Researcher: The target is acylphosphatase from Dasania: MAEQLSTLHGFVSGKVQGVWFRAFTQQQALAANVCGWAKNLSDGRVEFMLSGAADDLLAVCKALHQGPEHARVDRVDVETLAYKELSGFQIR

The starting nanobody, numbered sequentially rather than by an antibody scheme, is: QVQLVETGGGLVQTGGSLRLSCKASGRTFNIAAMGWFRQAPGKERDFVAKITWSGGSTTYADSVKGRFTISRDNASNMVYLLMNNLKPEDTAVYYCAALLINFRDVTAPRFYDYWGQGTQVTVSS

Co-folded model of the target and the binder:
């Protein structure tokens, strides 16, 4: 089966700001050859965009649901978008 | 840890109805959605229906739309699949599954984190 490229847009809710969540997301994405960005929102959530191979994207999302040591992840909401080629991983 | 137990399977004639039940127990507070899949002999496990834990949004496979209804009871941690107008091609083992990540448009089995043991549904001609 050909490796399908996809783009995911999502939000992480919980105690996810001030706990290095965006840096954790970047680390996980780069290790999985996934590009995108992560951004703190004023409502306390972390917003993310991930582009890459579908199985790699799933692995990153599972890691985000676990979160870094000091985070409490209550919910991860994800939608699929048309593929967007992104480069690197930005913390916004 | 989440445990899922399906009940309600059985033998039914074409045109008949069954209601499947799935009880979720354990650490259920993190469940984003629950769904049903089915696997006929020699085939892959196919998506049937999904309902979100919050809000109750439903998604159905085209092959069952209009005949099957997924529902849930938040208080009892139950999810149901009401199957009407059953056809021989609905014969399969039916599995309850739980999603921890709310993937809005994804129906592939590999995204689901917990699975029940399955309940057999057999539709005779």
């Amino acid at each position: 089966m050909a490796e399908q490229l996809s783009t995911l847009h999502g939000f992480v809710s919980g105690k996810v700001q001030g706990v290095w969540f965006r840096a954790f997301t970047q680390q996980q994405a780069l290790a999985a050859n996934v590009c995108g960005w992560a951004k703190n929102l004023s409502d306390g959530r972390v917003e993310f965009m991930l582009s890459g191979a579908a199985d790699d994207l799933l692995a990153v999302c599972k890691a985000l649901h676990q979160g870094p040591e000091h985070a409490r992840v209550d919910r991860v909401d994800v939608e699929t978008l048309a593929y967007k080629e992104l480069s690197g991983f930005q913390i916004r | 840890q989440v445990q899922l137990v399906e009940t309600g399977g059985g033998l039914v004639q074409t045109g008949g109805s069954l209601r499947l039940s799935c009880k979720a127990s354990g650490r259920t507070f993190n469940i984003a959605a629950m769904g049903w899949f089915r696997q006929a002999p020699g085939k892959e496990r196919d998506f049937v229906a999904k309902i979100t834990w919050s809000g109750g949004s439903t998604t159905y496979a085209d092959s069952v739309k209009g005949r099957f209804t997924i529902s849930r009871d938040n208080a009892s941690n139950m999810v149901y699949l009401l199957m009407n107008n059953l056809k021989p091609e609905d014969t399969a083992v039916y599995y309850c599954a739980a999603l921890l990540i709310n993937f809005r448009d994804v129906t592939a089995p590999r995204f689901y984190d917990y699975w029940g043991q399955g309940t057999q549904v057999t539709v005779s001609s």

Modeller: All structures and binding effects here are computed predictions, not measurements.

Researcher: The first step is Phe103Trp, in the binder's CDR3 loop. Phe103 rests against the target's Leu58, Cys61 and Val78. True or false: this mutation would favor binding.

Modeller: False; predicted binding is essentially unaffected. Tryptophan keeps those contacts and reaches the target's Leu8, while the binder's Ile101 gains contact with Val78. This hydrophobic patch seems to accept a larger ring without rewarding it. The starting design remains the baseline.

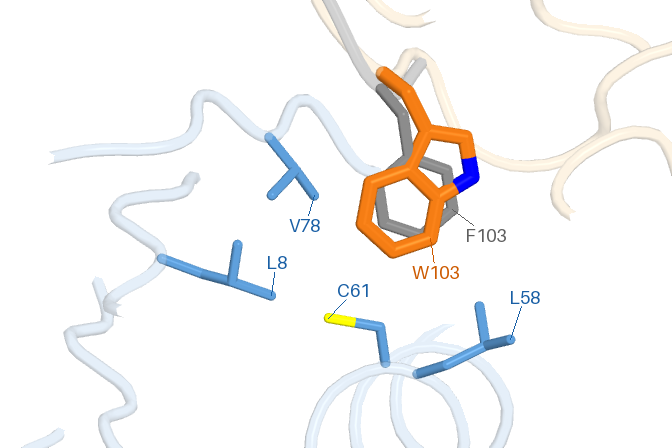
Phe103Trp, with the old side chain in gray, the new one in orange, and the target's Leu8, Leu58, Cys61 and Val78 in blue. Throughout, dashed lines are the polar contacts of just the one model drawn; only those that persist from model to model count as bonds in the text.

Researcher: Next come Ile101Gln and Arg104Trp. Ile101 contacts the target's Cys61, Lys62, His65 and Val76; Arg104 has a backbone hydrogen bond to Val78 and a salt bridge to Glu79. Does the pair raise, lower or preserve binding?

-*-

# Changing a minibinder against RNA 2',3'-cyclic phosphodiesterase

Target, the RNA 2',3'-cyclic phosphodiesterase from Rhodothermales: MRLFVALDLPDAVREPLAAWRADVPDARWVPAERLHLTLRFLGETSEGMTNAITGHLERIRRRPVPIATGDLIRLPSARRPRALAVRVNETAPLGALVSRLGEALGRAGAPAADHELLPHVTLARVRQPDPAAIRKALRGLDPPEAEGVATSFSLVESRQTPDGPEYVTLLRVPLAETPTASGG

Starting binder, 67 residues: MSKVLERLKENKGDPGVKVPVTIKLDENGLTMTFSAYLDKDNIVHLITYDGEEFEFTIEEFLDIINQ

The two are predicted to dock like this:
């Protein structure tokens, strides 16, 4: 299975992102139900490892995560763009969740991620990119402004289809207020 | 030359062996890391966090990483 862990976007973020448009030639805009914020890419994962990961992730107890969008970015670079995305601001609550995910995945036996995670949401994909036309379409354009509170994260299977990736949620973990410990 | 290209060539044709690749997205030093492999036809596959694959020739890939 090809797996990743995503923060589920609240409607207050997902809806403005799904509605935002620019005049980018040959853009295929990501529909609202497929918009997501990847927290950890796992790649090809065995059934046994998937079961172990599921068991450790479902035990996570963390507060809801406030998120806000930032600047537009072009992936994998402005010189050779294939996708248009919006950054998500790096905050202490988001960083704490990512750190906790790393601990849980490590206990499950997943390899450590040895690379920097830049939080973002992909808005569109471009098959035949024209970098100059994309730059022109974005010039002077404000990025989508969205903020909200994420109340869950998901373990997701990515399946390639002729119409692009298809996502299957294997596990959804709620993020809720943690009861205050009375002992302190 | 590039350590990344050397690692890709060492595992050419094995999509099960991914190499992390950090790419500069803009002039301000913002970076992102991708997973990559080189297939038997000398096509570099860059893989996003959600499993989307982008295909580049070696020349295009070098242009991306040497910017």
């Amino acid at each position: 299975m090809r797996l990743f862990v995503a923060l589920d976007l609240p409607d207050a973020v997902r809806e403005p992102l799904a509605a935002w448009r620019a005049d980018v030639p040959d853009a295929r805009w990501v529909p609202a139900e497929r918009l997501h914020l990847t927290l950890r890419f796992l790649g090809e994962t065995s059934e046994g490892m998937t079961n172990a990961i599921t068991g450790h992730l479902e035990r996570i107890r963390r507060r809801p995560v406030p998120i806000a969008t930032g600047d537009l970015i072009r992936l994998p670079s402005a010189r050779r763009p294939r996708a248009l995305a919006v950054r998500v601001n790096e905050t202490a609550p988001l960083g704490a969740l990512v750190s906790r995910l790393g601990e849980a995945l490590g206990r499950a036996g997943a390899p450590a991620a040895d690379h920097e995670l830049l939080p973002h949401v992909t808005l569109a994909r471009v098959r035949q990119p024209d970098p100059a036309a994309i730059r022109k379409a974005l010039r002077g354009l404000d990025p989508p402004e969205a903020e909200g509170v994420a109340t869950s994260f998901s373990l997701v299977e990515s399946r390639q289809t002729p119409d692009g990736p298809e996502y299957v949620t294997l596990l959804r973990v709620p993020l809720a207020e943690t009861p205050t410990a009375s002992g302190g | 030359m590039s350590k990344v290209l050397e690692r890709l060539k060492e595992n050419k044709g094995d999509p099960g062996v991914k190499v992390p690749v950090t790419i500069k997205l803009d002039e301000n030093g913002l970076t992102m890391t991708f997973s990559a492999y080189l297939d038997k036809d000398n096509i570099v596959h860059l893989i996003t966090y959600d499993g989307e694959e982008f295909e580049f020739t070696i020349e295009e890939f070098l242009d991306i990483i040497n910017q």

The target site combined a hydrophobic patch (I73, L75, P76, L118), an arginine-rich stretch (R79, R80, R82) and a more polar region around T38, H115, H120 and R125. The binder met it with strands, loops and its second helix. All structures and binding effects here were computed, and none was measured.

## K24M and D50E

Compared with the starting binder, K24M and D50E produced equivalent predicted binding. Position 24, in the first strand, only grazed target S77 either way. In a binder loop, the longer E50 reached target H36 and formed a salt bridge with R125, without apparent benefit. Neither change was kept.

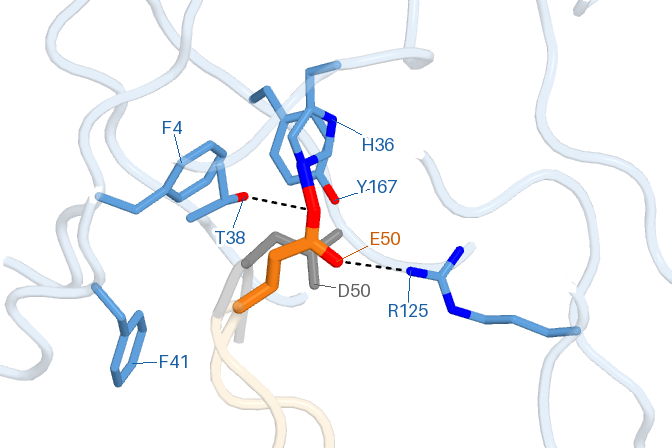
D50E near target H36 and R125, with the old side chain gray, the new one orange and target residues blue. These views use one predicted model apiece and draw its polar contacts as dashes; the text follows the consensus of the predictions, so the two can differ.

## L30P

-*-

TASK :: The response must hold only the lines above from the line with "Starting binder, 67" through the line with "The two are", each copied exactly, both ends kept.

OUTPUT ::
Starting binder, 67 residues: MSKVLERLKENKGDPGVKVPVTIKLDENGLTMTFSAYLDKDNIVHLITYDGEEFEFTIEEFLDIINQ

The two are predicted to dock like this:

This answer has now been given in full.